With gen AI, regulation is considered paramount to ensure past mistakes do not happen again. However, it may fail, stifle innovation or take time to go into effect, so we will see organizations opposed to governments leading the regulatory charge.
Perhaps the most well known ethical quagmire gen AI introduced last year was the issue of copyright. As AI technologies advanced rapidly, they brought to the fore pressing questions about intellectual property rights. The crux of the issue, of course, lies in whether and how AI-generated content, which often draws upon existing human-created works for training, should be subject to copyright laws.
The AI/copyright tension exists because copyright law was created to prevent people using other people’s IP unlawfully. Reading articles or texts for inspiration is allowed, but copying it is not. If a person reads all of Shakespeare and produces their own version, this is considered inspiration, yet the challenge is that AI can consume limitless volumes of data, as opposed to a human-constricted limit.
The copyright/copywrong debate is just one facet of a media in flux. In 2024, we will see the result of landmark, precedent-setting cases such as the NYT vs.
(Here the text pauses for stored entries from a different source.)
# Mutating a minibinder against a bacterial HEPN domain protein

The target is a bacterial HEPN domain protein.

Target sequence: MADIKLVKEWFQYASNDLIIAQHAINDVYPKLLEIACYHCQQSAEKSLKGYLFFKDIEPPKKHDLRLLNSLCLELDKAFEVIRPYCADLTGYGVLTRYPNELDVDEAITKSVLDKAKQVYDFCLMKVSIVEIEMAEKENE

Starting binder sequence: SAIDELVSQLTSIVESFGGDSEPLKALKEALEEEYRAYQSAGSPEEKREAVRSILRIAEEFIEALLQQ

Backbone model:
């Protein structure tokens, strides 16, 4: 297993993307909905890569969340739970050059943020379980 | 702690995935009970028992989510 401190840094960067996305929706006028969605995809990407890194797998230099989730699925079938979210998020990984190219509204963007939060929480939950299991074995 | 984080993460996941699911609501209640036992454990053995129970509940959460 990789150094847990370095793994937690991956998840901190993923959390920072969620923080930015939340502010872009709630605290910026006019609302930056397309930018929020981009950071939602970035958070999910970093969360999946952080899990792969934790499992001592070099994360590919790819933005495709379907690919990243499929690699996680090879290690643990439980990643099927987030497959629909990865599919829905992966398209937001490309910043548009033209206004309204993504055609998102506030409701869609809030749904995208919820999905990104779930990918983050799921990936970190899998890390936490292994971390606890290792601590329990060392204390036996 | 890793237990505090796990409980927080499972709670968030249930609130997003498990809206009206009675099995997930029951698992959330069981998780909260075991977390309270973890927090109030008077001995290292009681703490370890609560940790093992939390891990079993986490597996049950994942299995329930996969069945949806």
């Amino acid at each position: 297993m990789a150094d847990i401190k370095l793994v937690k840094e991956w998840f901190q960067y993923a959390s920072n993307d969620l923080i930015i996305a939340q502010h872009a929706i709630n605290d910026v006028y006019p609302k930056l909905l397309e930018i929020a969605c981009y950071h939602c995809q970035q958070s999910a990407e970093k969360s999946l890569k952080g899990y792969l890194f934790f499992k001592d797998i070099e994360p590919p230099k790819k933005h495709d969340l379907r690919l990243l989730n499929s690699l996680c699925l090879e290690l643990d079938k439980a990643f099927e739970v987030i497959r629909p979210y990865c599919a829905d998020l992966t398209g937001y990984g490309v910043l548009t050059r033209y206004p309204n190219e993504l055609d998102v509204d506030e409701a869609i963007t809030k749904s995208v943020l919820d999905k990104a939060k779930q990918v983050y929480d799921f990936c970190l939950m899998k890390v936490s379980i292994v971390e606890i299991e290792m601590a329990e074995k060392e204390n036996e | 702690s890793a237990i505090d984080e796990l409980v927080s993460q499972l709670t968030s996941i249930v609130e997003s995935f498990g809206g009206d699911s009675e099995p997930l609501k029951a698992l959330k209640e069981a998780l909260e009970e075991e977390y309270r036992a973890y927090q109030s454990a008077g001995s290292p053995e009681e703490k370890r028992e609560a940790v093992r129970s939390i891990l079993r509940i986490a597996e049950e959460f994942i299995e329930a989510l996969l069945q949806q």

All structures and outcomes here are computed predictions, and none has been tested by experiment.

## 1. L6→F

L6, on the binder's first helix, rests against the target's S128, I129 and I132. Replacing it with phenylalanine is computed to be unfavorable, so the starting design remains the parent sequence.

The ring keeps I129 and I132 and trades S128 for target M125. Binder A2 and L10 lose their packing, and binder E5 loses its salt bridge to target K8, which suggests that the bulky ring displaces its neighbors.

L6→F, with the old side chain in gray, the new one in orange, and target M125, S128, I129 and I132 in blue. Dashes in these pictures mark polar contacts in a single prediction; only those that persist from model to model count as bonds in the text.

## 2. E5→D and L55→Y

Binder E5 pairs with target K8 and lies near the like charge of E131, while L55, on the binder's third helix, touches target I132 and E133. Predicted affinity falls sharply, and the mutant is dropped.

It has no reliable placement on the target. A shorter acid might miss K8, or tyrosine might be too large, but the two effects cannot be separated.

OpenAI (however, it is unclear if this will ever go to trial or is simply a bargaining tool by the publisher) and witness the ways in which the media landscape adapts to its new AI reality.
Deepfakery to run rampant
In terms of geopolitics, the AI story of the year will inevitably be how this technology is intersecting with the biggest election year in human history. This year, more than half of the world’s population are heading to the polls, with presidential, parliamentary and referential votes scheduled in nations including the U.S., Taiwan, India, Pakistan, South Africa and South Sudan.
Such interference already occurred in Bangladesh, which headed to the polls in January. Some pro-government media outlets and influencers actively promoted disinformation created using low-cost AI tools.
In one instance, a deepfake video (that was subsequently taken down) showed an opposition figure appearing to retract support for the people of Gaza, a stance that could be detrimental in a nation where the majority of Muslims hold a strong solidarity with Palestinians.
The threat of AI imagery is not theoretical. Recent research revealed that subtle changes designed to deceive AI in image recognition can also influence human perception. The finding, published in Nature Communications, underscores the parallels between human and machine vision — but more importantly, it highlights the need for more research into the impact of adversarial images on both people and AI systems. These experiments showed that even minimal perturbations, imperceptible to the human eye, can bias human judgments, akin to the decisions made by AI models.
While a global consensus is emerging around the concept of watermarking (or content credentials) as a means to distinguish authentic content from synthetic, the solution is still fraught with its own complexities: Will detection be universal? If so, how can we prevent people from abusing it — labeling work that is synthetic when it is not? On the other hand, denying everyone from being able to detect such media cedes considerable power to those who have it. Once again, we will find ourselves asking: Who gets to decide what is real?
With public trust across the world remaining firmly at a nadir, 2024 will be the year when the world’s biggest election year intersects with the most defining technology of our time. For good and for bad, 2024 marks the year wherein AI is applied in real, tangible ways. Hold on tight.